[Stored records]
******************************
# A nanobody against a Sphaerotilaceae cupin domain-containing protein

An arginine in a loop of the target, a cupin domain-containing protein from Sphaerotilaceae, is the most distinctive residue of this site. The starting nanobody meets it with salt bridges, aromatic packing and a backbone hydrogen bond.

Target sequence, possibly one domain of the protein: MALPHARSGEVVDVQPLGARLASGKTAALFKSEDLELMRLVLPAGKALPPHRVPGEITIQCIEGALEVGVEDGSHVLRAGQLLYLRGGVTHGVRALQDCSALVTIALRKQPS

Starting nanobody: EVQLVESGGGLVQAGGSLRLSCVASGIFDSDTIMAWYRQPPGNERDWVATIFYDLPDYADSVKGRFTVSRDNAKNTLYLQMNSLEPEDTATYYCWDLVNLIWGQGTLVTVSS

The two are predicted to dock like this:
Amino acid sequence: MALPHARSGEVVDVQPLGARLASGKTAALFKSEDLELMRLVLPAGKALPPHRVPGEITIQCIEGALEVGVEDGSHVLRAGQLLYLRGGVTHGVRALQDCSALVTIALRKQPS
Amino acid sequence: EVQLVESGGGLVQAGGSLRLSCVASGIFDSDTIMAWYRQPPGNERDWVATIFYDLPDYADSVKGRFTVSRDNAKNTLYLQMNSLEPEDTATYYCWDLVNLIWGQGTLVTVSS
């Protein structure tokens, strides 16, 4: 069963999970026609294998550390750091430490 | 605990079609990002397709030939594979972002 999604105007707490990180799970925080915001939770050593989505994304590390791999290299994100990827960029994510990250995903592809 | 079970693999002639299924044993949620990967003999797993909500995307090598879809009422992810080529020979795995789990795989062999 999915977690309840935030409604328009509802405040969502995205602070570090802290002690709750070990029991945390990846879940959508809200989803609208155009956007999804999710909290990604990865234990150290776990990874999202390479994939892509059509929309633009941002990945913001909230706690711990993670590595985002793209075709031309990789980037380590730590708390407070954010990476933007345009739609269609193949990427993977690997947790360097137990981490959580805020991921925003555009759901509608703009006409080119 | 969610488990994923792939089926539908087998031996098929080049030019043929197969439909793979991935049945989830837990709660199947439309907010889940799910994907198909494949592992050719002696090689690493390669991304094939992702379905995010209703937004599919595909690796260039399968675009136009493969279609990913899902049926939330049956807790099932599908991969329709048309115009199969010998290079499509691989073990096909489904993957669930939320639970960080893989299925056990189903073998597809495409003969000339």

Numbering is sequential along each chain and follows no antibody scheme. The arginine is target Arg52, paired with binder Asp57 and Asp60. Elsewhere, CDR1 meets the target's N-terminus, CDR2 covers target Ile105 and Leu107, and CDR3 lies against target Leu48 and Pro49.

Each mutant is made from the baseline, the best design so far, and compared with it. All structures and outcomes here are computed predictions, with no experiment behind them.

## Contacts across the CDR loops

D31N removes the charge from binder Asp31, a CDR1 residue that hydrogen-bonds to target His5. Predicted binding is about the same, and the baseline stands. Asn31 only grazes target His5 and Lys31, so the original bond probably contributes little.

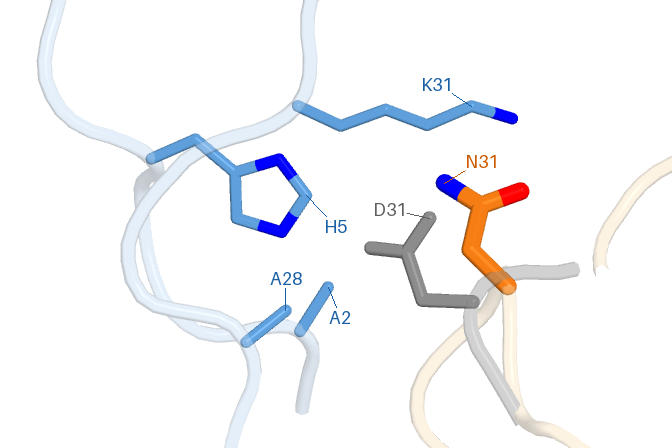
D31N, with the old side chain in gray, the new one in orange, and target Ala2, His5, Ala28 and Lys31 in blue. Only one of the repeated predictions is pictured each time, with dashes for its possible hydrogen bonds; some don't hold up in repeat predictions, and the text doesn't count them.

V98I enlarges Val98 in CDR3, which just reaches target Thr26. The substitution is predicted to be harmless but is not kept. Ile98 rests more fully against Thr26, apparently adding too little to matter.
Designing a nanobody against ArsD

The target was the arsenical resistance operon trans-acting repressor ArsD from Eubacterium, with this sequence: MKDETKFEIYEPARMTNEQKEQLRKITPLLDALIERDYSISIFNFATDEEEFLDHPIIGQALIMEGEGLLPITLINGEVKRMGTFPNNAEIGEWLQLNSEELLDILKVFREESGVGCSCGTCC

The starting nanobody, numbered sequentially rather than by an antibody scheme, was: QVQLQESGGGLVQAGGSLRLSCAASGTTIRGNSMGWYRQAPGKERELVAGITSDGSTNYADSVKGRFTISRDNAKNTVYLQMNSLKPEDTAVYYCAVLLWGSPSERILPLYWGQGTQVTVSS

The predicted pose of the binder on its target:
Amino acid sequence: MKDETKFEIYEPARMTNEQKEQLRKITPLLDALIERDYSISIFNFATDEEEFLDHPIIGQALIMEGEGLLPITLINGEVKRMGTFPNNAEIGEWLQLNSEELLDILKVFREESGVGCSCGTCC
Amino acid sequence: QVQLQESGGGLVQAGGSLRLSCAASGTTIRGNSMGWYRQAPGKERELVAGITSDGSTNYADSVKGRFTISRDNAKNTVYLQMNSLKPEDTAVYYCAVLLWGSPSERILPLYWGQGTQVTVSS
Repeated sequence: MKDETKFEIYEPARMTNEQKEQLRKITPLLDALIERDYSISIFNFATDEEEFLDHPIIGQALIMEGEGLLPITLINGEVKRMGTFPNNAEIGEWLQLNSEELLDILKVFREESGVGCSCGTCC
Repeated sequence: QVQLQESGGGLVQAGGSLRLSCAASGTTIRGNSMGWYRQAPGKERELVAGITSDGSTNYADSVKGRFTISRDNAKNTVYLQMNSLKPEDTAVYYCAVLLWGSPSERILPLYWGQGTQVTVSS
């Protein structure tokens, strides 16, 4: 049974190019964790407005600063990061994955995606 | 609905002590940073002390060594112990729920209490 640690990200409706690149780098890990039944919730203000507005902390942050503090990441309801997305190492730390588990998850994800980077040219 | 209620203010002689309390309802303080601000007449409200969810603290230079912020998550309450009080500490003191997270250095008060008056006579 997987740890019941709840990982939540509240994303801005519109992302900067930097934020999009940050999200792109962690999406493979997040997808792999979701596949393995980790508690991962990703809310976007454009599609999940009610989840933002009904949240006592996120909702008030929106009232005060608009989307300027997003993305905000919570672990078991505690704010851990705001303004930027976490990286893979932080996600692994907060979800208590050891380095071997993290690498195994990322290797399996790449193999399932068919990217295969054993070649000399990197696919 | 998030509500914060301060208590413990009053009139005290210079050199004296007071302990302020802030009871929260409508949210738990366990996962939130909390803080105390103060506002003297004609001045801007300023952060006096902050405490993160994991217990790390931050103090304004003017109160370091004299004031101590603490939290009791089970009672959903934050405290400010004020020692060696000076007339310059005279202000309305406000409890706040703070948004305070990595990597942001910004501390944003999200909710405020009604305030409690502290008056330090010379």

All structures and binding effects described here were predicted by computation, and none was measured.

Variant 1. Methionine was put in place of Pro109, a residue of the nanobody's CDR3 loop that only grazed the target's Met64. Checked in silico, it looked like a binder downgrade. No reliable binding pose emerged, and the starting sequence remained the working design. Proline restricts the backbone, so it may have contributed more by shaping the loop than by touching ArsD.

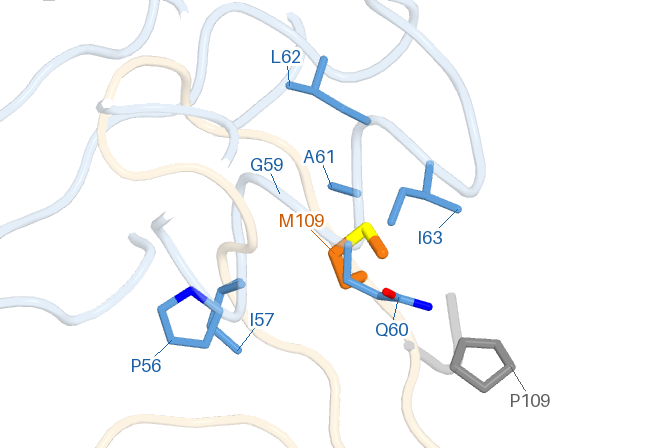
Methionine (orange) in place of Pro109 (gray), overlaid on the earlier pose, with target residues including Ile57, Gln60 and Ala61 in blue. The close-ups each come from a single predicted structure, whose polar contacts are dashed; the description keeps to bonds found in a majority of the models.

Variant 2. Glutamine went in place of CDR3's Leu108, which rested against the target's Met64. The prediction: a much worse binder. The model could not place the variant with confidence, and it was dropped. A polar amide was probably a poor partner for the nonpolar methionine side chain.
******************************
What is the number of lines in the data above that include the word "polar"? Answer with that number only.

[Answer section] 2